Profile

  • Route: Ozarks
  • Ride Year: 2024
  • Hometown: Jensen Beach, Florida
  • School Year: Junior
  • Major: Advertising

About: Hello! My name is Carly and I am so excited to be on my Texas 4000 journey! I'm from Jensen Beach, Florida and am a beach bum at heart. When I visit home, you can find me beating my dad at a game of golf, vintage shopping with my mom, discussing fantasy reads with my older sister, Chloe, or dishing out sisterly advice to my younger sister, Ava. If you catch me in Texas when I am not in class or biking to Alaska, I am hanging out with my sorority, Kappa Delta, meeting with Texas Advertising Group, or exploring Austin's thrift shopping scene.

Questions, comments, stories, words of encouragement, or book recommendations? Reach out to me at carlyhudgins@utexas.edu!

Why I Ride

I am extremely honored to be a part of the Texas 4000 2024 Team. During my freshman year, I became close to Georgia Winfield who would become a 2023 rider. She shared with me her own family's struggle with cancer and the perseverance that she was forced to learn. As I watched her go through the onboarding process and eventually start training for her upcoming summer ride, I realized how formative this organization had become to both her college experience and life story. I would never have believed that I too would be able to bike 4,000 (+!) miles from Austin to Alaska without her paving the way for me. Georgia, Cate, and the hundreds of riders before me have shown me just how impactful a team of students can be when united in a common goal.

When I was 7 years old, my mom was diagnosed with Hodgkin’s Lymphoma. I was too young to understand the severity of cancer or the toll that it had taken on my mom’s mental and physical health. The few memories that I do have from that time are mixed with feelings of anxiety, fear, and confusion. As my mom went through chemo, the mood in my household drastically changed. Family dinners became just my dad, my sisters, and me because my mom did not have the strength to get out of bed. My dad, whose job had always required him to travel, was home every day of the week to do the driving and cooking that my mom usually did. It seemed like multiple times a week, a parent was dropping off a casserole meal at my house or offering to take me and my sisters to the park or the beach. The overwhelming selflessness shown by our community was inspiring and has stuck with me since.

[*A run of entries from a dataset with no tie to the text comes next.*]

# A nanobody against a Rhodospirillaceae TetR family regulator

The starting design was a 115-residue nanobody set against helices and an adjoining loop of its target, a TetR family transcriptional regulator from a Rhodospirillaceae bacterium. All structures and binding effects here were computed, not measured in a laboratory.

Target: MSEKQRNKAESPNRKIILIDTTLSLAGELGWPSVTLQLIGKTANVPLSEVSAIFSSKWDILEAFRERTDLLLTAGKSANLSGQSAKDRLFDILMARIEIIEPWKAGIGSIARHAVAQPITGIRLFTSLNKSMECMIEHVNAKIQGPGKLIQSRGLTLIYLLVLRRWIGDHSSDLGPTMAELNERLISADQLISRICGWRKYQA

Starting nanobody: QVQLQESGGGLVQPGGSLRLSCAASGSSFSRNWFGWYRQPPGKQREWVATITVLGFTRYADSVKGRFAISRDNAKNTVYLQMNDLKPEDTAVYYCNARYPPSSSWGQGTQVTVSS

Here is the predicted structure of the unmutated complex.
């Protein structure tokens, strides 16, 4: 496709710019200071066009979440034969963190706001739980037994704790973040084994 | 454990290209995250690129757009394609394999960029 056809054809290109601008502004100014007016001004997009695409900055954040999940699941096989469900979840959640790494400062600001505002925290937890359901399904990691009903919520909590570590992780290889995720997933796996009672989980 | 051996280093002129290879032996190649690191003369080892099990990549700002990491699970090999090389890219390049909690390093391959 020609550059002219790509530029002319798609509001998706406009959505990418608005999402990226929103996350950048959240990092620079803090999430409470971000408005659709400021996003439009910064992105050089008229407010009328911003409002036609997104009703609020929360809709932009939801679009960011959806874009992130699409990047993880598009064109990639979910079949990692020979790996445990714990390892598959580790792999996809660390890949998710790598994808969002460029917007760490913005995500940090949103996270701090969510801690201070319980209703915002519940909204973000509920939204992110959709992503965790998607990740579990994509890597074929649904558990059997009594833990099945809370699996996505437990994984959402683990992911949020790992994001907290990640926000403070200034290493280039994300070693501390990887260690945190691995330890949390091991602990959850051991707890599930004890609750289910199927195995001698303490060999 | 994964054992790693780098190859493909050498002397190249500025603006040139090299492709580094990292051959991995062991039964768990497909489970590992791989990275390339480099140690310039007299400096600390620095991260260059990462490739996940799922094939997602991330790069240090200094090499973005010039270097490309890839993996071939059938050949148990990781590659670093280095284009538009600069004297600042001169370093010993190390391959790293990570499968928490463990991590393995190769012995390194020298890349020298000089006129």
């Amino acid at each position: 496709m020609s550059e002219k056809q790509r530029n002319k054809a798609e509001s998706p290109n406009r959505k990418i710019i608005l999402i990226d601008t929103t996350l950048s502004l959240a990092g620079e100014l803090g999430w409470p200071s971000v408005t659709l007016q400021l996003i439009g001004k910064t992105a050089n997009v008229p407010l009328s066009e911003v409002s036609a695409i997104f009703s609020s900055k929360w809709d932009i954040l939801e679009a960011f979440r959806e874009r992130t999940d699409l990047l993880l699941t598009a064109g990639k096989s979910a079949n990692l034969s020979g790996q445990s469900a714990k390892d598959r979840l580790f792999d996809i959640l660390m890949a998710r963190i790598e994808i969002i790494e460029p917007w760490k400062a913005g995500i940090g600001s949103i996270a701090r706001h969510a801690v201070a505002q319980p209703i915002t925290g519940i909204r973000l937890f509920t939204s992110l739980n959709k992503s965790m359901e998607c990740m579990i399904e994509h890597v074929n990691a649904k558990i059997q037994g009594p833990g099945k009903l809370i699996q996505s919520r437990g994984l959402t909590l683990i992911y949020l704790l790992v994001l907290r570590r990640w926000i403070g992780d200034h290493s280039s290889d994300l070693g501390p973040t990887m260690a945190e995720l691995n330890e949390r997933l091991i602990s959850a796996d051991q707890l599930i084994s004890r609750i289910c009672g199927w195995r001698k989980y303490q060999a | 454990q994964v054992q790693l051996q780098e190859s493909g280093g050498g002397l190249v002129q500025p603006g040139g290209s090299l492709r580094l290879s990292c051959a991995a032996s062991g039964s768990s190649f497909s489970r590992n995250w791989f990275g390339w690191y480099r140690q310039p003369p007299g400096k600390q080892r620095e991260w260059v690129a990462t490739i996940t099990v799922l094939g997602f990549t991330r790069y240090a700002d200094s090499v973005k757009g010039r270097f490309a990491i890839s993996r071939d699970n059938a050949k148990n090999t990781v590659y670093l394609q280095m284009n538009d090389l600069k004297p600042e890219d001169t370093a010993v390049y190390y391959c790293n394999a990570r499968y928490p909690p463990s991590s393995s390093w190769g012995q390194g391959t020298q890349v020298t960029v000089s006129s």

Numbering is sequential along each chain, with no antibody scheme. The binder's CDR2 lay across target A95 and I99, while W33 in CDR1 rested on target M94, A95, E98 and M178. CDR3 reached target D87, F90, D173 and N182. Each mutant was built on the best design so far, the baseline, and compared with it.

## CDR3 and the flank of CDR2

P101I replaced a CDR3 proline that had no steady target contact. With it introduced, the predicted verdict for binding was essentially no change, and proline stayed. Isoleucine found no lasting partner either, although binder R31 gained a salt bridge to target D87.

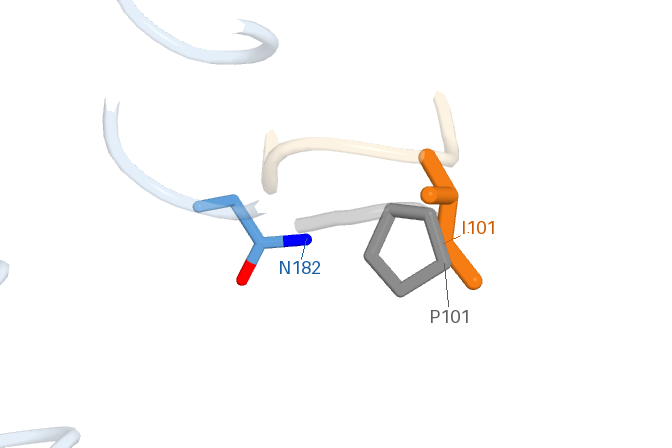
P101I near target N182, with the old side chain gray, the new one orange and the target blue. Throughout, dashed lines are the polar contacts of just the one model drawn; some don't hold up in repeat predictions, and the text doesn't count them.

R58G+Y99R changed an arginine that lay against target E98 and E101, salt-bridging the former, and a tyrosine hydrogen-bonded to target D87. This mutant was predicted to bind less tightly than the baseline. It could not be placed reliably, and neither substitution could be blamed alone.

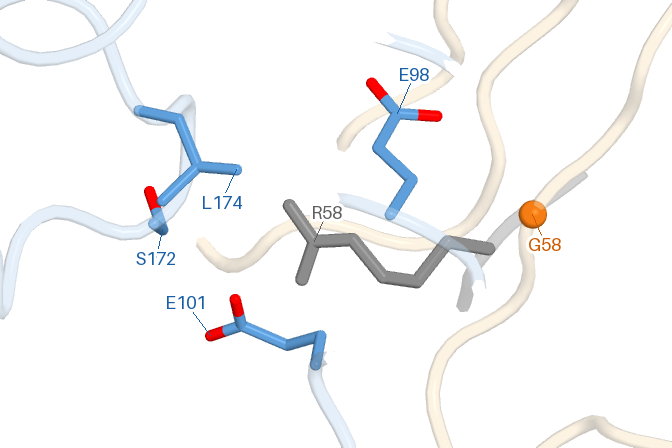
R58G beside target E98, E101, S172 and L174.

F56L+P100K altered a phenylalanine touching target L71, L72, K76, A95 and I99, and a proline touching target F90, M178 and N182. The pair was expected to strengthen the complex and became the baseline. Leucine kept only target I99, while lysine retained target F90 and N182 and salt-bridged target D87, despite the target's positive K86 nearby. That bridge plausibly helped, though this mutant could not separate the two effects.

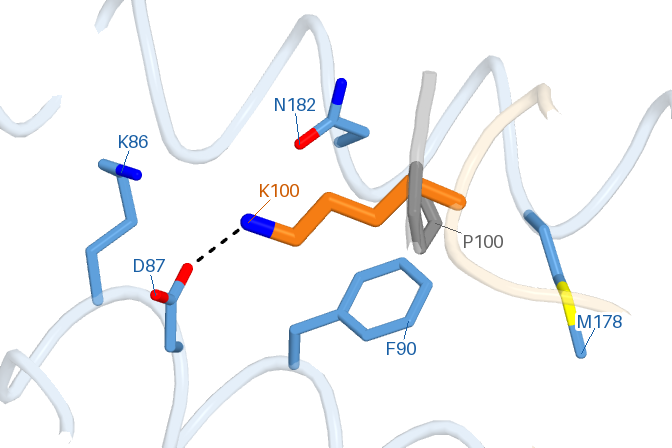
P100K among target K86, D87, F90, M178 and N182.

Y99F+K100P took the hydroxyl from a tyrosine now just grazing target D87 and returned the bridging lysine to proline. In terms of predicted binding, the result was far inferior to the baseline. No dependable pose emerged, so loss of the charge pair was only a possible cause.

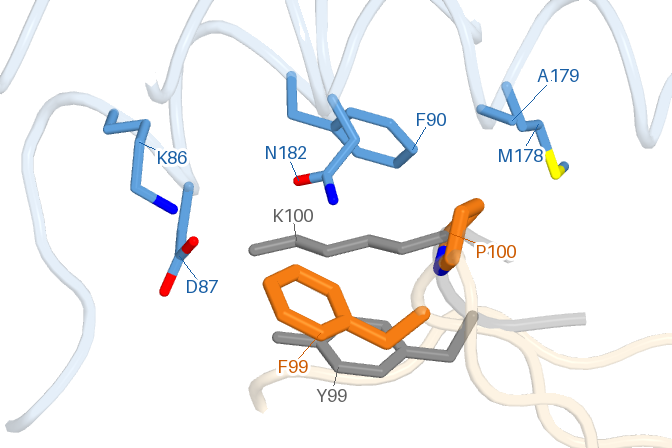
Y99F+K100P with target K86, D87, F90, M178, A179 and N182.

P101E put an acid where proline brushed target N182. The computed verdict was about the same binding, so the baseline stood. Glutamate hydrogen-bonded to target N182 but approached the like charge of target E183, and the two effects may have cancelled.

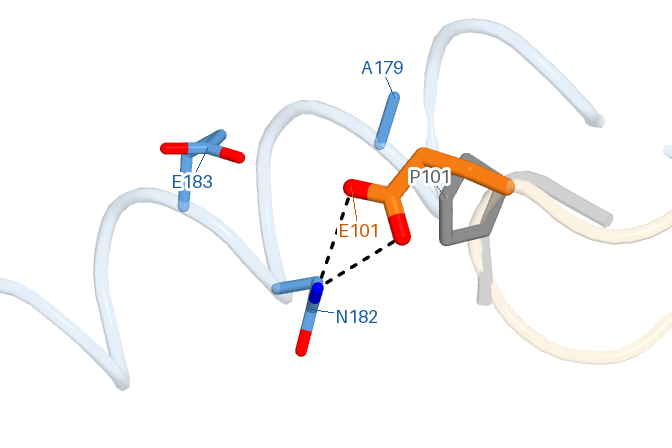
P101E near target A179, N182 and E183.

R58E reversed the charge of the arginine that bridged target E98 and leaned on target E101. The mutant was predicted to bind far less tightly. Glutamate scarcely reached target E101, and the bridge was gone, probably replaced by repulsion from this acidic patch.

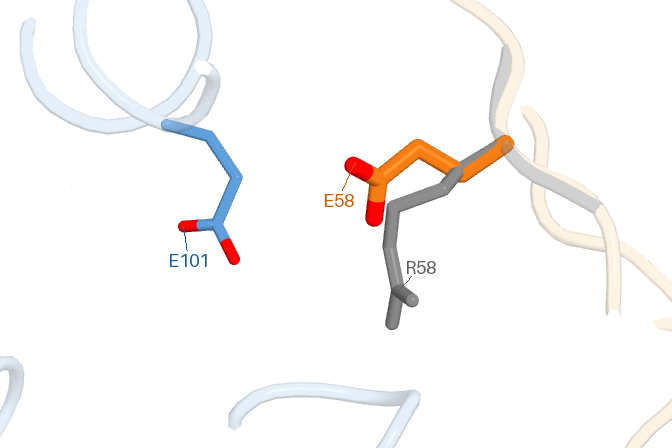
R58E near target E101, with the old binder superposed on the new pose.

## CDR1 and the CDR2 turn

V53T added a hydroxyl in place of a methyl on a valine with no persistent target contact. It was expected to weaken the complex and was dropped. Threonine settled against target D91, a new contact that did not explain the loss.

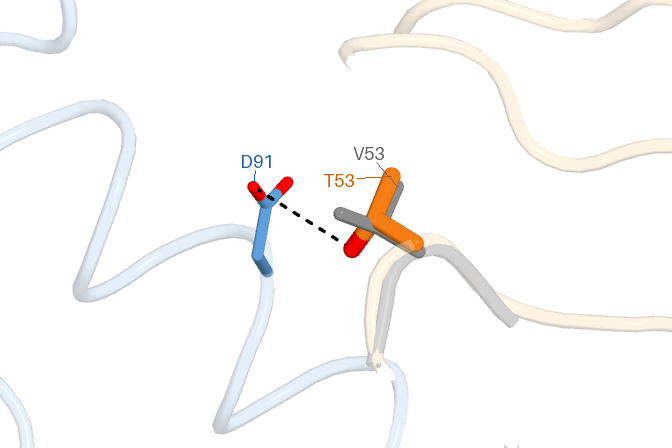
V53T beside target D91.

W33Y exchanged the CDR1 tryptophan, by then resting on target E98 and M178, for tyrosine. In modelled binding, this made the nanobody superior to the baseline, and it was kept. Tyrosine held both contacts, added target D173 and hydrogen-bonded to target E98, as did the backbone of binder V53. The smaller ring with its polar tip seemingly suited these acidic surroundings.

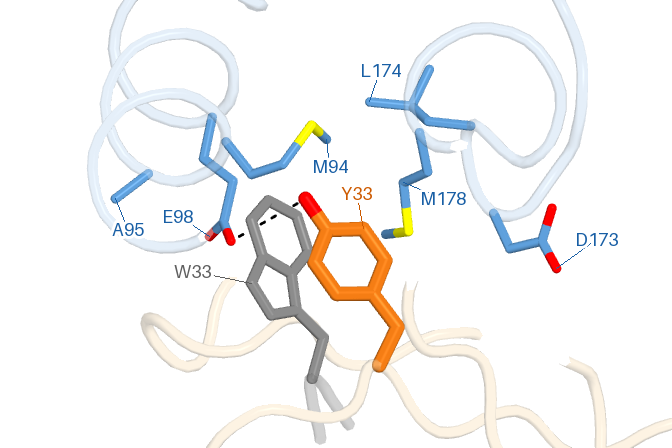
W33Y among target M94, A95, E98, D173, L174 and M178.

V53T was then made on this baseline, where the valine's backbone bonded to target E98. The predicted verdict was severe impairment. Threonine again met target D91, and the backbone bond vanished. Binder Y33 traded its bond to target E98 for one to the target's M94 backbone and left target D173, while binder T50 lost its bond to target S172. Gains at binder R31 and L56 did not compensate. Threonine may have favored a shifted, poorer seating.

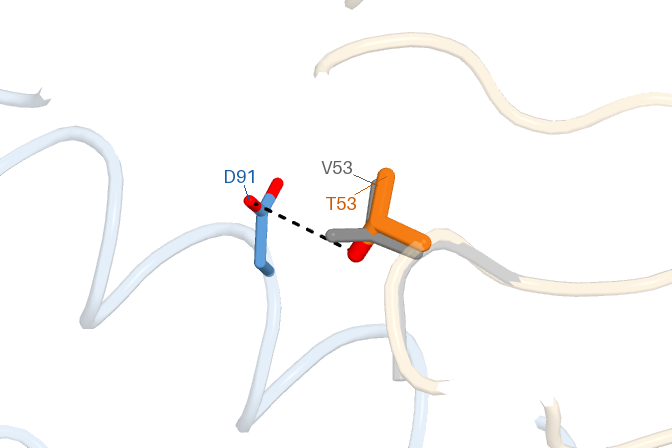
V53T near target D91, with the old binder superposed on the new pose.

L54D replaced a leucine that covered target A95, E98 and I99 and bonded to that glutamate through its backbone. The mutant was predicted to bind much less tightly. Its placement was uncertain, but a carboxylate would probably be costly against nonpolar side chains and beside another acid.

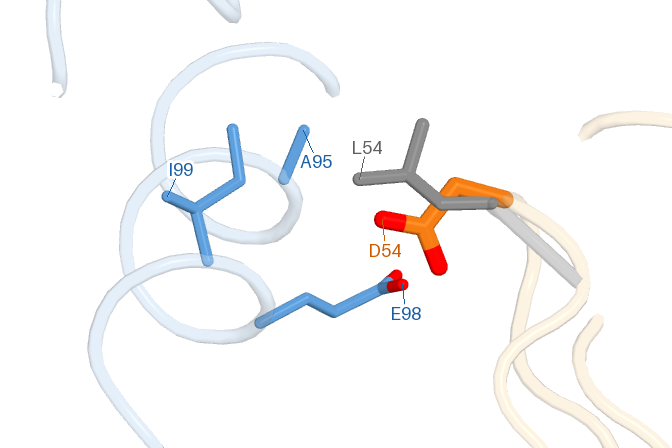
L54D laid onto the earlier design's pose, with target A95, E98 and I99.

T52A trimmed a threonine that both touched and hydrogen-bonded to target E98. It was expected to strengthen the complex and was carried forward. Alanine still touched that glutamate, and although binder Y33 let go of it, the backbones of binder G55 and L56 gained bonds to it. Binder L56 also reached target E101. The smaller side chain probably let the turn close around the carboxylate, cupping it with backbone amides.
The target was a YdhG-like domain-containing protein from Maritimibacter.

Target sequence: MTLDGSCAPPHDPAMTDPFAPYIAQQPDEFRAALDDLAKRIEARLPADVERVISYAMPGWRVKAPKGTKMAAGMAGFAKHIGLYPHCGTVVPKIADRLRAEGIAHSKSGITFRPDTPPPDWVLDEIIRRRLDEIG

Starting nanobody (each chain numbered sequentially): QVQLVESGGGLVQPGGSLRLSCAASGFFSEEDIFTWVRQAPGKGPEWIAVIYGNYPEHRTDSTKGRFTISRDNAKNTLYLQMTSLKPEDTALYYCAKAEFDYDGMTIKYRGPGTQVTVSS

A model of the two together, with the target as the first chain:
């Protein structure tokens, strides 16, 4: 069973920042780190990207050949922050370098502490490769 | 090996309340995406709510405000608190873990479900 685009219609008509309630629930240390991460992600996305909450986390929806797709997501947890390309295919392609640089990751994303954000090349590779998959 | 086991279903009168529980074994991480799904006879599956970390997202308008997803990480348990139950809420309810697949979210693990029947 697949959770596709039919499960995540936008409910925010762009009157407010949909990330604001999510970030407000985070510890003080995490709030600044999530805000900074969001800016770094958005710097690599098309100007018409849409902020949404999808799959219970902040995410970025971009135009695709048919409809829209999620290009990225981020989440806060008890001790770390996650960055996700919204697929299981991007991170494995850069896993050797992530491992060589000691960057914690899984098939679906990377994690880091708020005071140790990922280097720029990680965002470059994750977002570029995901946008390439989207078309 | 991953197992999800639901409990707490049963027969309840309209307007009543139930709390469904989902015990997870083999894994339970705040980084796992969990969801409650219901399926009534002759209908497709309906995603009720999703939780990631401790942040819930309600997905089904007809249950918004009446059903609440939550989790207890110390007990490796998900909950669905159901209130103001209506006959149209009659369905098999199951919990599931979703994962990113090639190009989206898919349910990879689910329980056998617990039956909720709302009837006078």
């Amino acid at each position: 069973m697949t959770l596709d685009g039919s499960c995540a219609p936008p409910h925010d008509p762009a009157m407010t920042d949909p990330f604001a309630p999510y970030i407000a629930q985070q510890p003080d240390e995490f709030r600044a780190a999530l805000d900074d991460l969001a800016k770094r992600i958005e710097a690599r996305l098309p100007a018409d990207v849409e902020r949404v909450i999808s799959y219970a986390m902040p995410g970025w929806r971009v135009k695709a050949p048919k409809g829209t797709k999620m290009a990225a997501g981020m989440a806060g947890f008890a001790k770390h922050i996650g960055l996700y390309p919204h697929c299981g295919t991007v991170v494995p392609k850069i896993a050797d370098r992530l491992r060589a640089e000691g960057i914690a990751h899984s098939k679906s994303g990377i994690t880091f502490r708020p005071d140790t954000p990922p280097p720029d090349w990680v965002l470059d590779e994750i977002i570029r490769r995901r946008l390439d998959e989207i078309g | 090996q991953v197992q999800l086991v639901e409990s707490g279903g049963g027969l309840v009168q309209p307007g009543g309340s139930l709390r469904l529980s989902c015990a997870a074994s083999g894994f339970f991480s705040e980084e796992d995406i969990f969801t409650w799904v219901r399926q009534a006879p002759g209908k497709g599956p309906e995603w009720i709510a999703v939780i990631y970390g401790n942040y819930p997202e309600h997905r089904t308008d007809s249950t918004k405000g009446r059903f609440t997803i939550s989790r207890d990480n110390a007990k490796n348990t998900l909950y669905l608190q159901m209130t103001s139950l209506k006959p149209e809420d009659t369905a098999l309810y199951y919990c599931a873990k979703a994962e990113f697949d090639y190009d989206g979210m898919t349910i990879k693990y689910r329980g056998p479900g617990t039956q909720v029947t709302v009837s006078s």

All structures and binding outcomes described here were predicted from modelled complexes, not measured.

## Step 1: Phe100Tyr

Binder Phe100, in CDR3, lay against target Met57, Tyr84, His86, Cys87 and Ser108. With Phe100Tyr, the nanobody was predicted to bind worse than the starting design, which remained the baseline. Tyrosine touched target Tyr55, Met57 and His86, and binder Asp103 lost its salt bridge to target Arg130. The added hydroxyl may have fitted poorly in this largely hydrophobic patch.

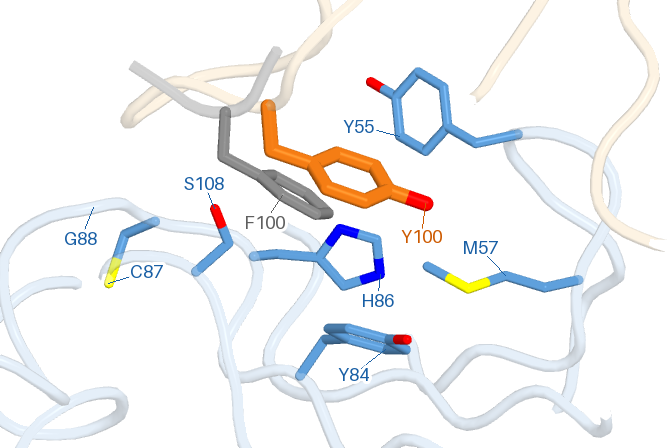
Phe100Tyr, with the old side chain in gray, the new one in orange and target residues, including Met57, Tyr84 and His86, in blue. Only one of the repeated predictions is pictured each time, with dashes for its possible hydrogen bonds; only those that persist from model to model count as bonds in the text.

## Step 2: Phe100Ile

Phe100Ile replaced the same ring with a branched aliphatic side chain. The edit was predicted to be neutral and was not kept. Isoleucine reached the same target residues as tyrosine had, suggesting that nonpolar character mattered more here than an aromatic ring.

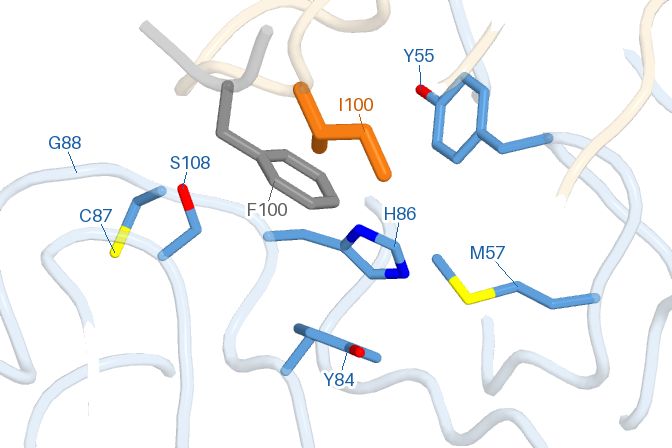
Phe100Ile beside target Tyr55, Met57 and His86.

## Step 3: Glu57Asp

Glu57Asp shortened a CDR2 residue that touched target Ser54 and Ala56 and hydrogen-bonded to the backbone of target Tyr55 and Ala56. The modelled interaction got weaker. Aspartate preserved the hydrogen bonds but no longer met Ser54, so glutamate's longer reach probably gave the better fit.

My family is enormously grateful that my mom is now in complete remission. Her fight against cancer was long and hard but was made easier by our family, friends, neighbors, and strangers with generous hearts. I wish to be a force that positively impacts someone’s fight against cancer. I am biking to Alaska for the families that have become stronger because of a cancer diagnosis. I ride for the people who have made sacrifices to support those around them. I ride for the people whose stories I have heard and for those that I will never get the chance to hear. I ride for my mom, who inspires strength in me daily and whose selflessness I would like to mirror.